Margot wrote a letter that reads My dog died and we don’t know why. I love her. Ruby brought the magnet from her chore chart, the one that means she gave Alice snuggles. She holds that magnet until the end. I didn’t know she had grabbed it. She throws it up in the air like confetti and sobs I love you Alice.
The kids also add her favorite peanut butter treats, her collar. I read a letter I wrote. I toss in my running shoes. We couldn’t find her leash and Andy rightly points out how appropriate that is. We could never find her leash. He curls toward the grave and drops a bunch of dried lavender. Three earth worms emerge from the walls of the grave and fall in.
He asks to bury her by himself. Margot cries and grabs at my pants. Ruby panics, tells us she doesn’t want to leave Alice outside all alone because she never did like being all alone. I sit on the snow with my daughters and we settle into it. Ruby’s wet face pushes into my sternum. She says At least Alice has the wormies with her now.
Margot runs upstairs and into the house. I follow and find her on Alice’s bed. She rolls dog hair between her fingers and moves it around on her leggings. Ruby joins her. Together they sit there for hours.
At the end of yoga, we do this slow series of rolling across a pillow on the floor, first lengthening our side, our back, our other side. It sounds easy and relaxing, like a cooked buttery noodle draped over a fork. Marina asks us to take our time, to move when it feels good. I start on my right side. I am awkward and sticky. Al dente. My breath weak.
I wiggle and adjust. I breathe. I roll. I curl my spine up and then down. I broaden my shoulders. I breathe. I breathe a little deeper. I stiffen and squirm. I wish I was open and willing. I fill hollow, painful places with breath. I grow. I try.

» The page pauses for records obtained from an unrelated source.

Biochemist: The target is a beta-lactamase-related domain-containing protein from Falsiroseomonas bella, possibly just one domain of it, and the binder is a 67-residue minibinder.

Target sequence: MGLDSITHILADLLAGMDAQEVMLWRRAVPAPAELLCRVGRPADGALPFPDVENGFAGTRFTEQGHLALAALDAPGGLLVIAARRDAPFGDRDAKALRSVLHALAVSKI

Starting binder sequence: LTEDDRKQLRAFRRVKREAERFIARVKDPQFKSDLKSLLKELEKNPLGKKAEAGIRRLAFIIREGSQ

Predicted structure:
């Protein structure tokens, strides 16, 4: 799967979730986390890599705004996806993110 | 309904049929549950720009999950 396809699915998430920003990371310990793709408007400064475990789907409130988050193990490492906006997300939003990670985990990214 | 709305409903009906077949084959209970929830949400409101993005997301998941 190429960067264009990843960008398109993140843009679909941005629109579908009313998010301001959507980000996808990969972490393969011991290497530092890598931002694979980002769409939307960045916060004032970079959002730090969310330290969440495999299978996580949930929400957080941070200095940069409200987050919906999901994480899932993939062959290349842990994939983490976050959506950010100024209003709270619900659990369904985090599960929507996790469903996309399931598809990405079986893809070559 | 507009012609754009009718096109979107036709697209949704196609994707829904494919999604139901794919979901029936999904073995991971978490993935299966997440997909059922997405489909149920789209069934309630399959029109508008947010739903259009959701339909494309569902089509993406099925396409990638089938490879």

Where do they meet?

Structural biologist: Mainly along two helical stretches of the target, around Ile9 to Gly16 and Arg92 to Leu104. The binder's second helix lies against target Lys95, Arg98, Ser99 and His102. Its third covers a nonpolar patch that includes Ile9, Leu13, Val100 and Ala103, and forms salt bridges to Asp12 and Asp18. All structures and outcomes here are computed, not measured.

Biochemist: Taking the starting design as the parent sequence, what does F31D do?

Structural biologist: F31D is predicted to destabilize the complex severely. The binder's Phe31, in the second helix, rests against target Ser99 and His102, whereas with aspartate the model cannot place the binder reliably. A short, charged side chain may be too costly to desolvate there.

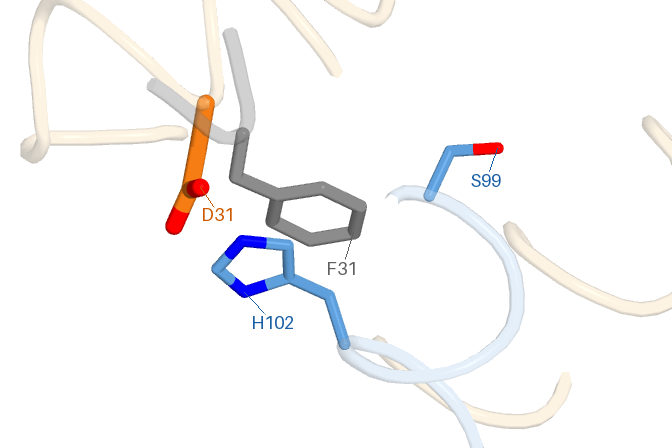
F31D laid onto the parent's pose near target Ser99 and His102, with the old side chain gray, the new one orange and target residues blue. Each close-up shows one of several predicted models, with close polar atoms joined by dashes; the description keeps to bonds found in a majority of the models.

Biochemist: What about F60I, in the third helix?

Ruby turns five. She asks for her cake to look like Alice. Margot gets up early, gets dressed in her snow gear and goes outside. Later, I find her footprints lead to Alice’s grave. And there is a snow angel on top.
Love what you love.
Well, that was the saddest thing I think I’ve ever read. I think Andy was right, it’s good to put it out there, for you. Alice will always be running with you, out there, when you are ready to join her. She is patiently waiting. Feel it.